Zehirli sular sıkıldı bedenlere!
Biber gazları körleştirdi gözleri..
Kurşunlar sıkıldı hedef gözetilerek!
Ama kaçmadı insanlar, direndiler.
Direniyorlar!
Çünkü haklılar!
En yetkili ağızlar tarafından; “Çapulcu, terörist, talancı, eşkıya, kökü dışarıda anarşistler, serseriler” diye isimlendirildi direnenler.
Onlarsa çalmadıkları, soymadıkları, rüşvet yemedikleri için rahat ve huzur içinde direnişlerine devam ettiler.
Çünkü haklıydılar!
Berkin’in ölüm olayı da bir anda 32 kentte böyle protesto edildi.

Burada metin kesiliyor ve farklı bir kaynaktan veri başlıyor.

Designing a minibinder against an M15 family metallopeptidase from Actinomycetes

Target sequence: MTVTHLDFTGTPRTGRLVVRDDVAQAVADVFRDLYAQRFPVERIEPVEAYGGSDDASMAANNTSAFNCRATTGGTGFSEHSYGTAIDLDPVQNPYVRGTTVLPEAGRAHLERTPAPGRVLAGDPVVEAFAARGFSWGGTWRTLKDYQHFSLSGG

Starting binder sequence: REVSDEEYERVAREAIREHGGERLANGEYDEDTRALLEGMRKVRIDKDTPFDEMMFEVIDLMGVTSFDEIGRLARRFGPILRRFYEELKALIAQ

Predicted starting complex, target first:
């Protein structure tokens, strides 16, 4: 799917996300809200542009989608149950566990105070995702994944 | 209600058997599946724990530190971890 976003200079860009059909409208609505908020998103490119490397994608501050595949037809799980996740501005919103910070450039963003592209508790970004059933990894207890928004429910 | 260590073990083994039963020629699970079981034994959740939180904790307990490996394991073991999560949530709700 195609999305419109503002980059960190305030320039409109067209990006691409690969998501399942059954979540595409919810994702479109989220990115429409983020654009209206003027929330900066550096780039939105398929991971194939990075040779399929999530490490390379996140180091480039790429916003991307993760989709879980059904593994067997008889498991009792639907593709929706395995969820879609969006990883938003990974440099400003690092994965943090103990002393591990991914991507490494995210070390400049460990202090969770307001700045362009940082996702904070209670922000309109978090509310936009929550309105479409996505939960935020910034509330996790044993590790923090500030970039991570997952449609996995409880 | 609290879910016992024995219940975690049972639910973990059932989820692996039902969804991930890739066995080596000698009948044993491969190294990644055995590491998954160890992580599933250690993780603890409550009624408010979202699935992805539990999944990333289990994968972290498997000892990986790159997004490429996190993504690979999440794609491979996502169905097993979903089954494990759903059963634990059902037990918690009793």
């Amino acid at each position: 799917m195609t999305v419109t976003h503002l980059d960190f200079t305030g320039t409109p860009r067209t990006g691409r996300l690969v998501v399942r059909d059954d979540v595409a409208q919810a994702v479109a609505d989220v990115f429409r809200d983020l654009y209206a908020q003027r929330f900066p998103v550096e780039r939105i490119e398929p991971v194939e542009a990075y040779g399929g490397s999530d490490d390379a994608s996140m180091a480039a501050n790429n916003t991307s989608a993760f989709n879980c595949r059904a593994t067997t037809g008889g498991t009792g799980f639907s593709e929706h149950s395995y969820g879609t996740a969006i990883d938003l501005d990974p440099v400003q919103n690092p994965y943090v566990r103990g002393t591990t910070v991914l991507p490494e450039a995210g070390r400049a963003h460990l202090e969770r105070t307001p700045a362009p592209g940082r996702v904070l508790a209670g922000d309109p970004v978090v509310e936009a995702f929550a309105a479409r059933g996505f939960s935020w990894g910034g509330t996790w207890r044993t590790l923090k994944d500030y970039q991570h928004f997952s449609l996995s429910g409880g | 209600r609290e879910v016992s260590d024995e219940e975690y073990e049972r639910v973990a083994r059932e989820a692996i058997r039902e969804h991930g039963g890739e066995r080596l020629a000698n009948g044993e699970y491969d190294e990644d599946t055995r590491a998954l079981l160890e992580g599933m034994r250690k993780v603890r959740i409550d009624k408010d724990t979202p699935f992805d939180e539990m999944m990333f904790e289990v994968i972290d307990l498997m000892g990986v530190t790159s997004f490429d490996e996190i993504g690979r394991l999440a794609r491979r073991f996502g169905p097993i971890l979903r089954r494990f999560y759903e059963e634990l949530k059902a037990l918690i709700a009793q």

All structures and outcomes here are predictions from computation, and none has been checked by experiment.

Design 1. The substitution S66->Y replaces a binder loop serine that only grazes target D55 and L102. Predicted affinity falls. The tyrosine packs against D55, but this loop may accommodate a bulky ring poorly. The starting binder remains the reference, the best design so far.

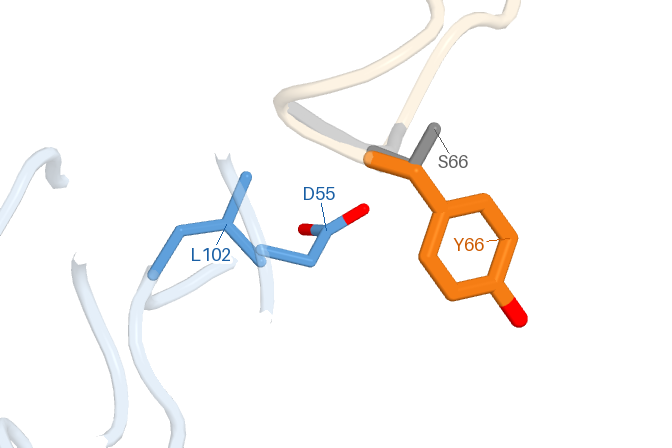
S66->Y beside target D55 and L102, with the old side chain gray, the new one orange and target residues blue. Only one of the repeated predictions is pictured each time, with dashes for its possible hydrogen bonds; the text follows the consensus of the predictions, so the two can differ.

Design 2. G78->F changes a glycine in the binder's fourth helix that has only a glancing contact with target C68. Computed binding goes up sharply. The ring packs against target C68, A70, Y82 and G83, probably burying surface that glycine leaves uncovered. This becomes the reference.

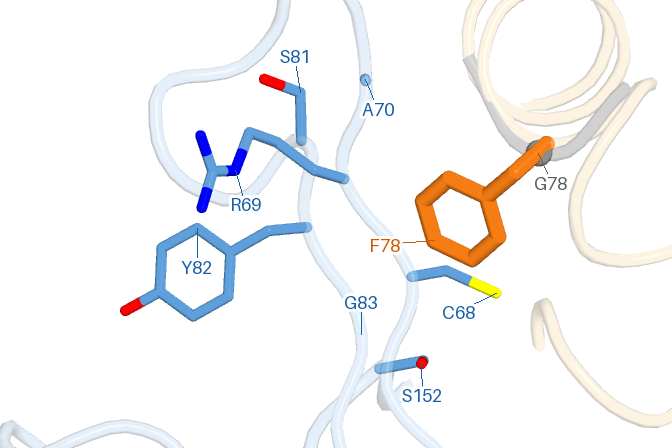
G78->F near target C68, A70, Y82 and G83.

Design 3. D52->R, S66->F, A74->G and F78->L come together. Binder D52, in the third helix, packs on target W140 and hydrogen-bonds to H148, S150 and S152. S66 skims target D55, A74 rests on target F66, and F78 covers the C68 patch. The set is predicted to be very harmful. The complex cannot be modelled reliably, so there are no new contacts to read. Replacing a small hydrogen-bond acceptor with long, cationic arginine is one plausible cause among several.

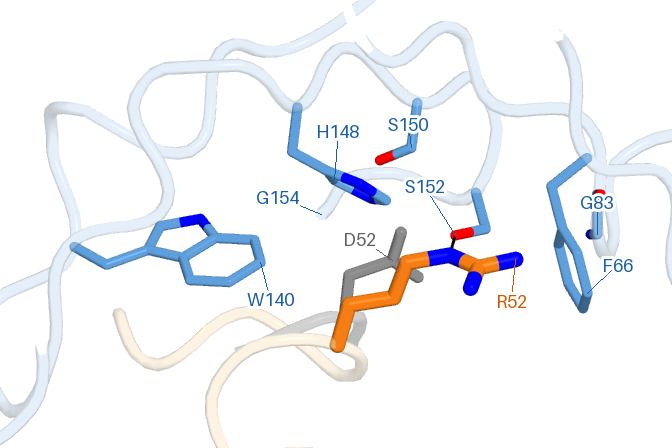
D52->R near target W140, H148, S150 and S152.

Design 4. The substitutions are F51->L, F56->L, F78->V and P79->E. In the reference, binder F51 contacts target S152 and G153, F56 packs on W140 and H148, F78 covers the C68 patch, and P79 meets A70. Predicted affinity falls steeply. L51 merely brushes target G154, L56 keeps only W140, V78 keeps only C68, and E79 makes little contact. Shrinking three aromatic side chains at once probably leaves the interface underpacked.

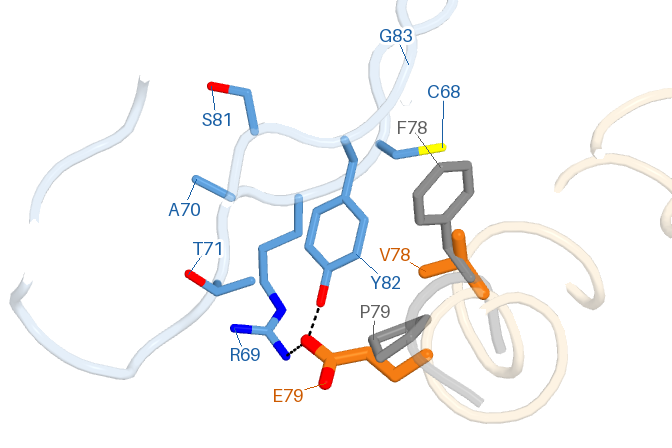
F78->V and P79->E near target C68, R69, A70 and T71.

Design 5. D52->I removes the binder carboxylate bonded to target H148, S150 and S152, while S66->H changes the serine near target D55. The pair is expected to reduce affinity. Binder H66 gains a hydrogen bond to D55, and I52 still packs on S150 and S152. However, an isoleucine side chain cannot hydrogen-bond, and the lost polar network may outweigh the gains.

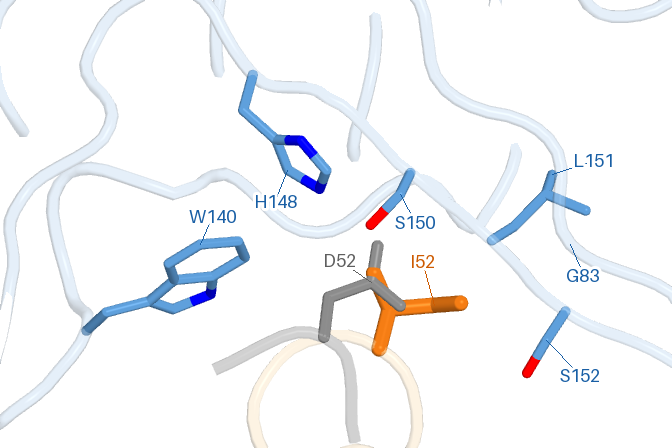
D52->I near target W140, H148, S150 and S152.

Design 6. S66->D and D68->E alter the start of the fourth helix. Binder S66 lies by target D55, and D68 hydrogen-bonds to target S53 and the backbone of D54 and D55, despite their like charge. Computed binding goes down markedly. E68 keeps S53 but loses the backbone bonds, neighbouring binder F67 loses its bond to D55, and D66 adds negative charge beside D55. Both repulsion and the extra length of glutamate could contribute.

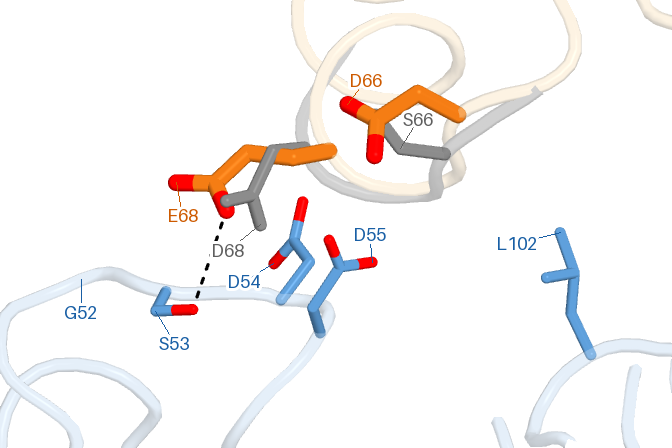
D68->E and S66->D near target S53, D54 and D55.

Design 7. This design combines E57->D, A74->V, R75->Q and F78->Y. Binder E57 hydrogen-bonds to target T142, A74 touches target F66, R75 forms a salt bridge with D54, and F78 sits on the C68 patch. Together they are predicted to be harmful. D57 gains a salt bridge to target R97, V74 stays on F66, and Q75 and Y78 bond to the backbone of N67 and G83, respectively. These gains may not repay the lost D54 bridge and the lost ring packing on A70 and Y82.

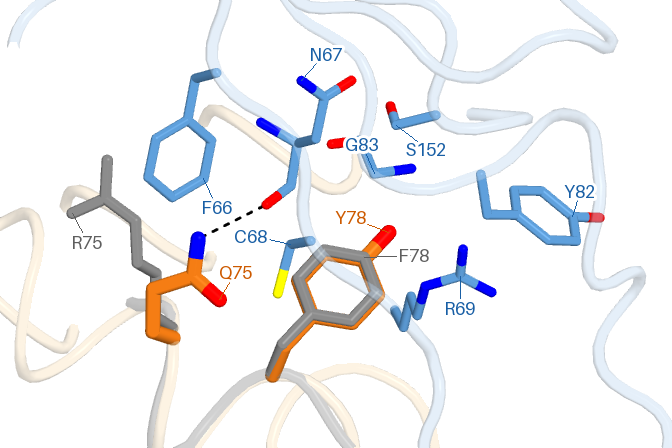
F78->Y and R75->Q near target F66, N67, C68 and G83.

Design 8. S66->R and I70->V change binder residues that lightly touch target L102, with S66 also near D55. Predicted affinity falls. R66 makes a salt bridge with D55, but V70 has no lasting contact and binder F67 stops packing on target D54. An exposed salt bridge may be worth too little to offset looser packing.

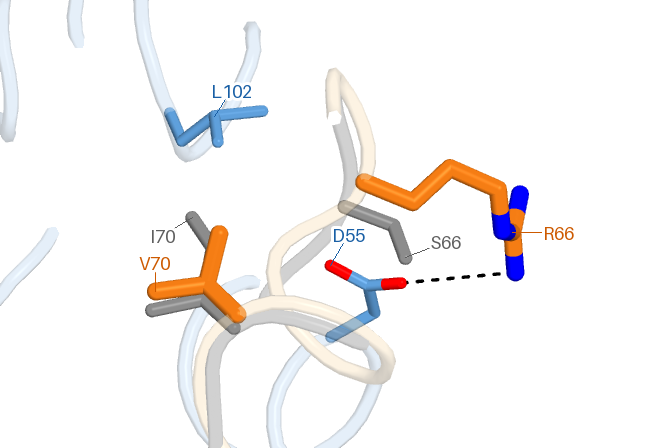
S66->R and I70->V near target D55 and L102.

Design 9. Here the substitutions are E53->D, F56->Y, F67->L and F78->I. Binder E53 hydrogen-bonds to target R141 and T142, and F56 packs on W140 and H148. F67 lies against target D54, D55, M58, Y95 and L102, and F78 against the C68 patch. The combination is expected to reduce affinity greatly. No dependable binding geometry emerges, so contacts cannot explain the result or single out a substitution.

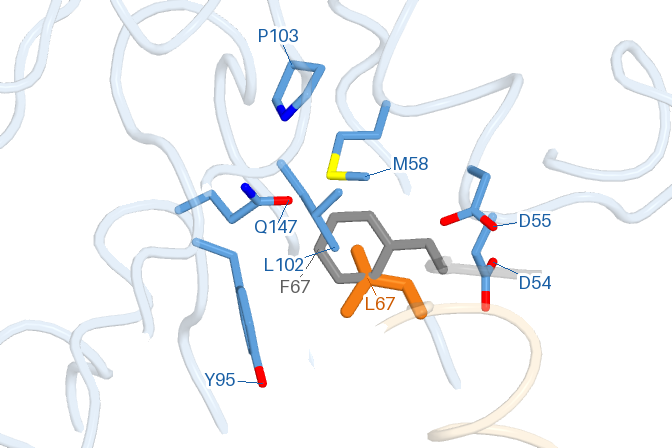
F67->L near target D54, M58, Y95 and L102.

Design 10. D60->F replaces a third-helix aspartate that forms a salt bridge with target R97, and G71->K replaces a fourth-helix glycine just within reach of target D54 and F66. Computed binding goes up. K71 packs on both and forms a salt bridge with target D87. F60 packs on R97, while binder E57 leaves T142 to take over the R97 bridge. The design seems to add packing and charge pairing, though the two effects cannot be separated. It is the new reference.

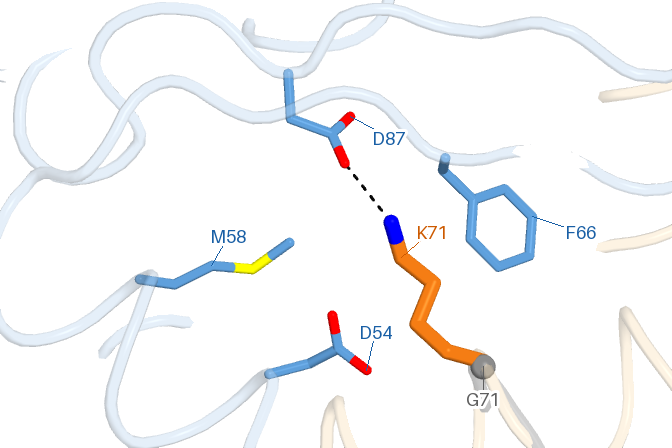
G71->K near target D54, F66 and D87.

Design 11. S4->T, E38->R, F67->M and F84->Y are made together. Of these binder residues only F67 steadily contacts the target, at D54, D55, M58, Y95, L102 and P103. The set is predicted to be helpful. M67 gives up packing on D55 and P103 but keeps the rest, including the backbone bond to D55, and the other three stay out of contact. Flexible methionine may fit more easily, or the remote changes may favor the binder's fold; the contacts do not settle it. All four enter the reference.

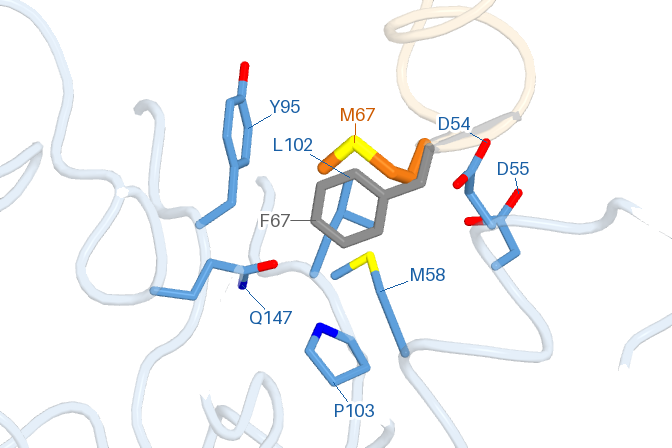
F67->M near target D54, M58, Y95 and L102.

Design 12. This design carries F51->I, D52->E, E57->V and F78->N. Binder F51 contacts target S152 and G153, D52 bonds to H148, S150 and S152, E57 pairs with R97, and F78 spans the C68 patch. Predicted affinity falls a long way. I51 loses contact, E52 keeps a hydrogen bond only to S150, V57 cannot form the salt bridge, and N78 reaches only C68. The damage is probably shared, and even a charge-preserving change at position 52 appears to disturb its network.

Katiller mahkeme önüne çıkarılmasa da halk önünde mahkum edildiler.
Konuşamadı diktatör!
“Üzgünüz, baş sağlığı diliyoruz” bile diyemedi.
Çünkü Berkin yaralandığı zaman “Polislere emri ben verdim” demişti.
Sonra o polisleri halka zulmettikleri için fazla maaşla ödüllendirmişti.
Cumhurbaşkanı “Üzüldüm” dedikten sonra “Yeni acılara meydan verilmesin” diyerek tehdit etti.
Yani; “Yürümeyin, protesto etmeyin, haklarınızı sokaklarda bağırmayın, sessiz sedasız evlerinizde oturun, kimse ölmesin” demeye getirdi.
Ve bu sözlerden sonra polis her yerde yine azgınca saldırdı.
Yüzlerce insan gözaltında.
Onlarca insan yine yaralı..
Ama bir şey var unutulmaması gereken:
Halkın üzerine cuntanın serptiği ölü toprağı bir ucundan kaldırıldı Gezi direnişiyle..
Sırada öteki uçların kaldırılması duruyor şimdi.
Tüm diktatörler gider..
Geriye hep haklarını savunmasını bilenler kalır!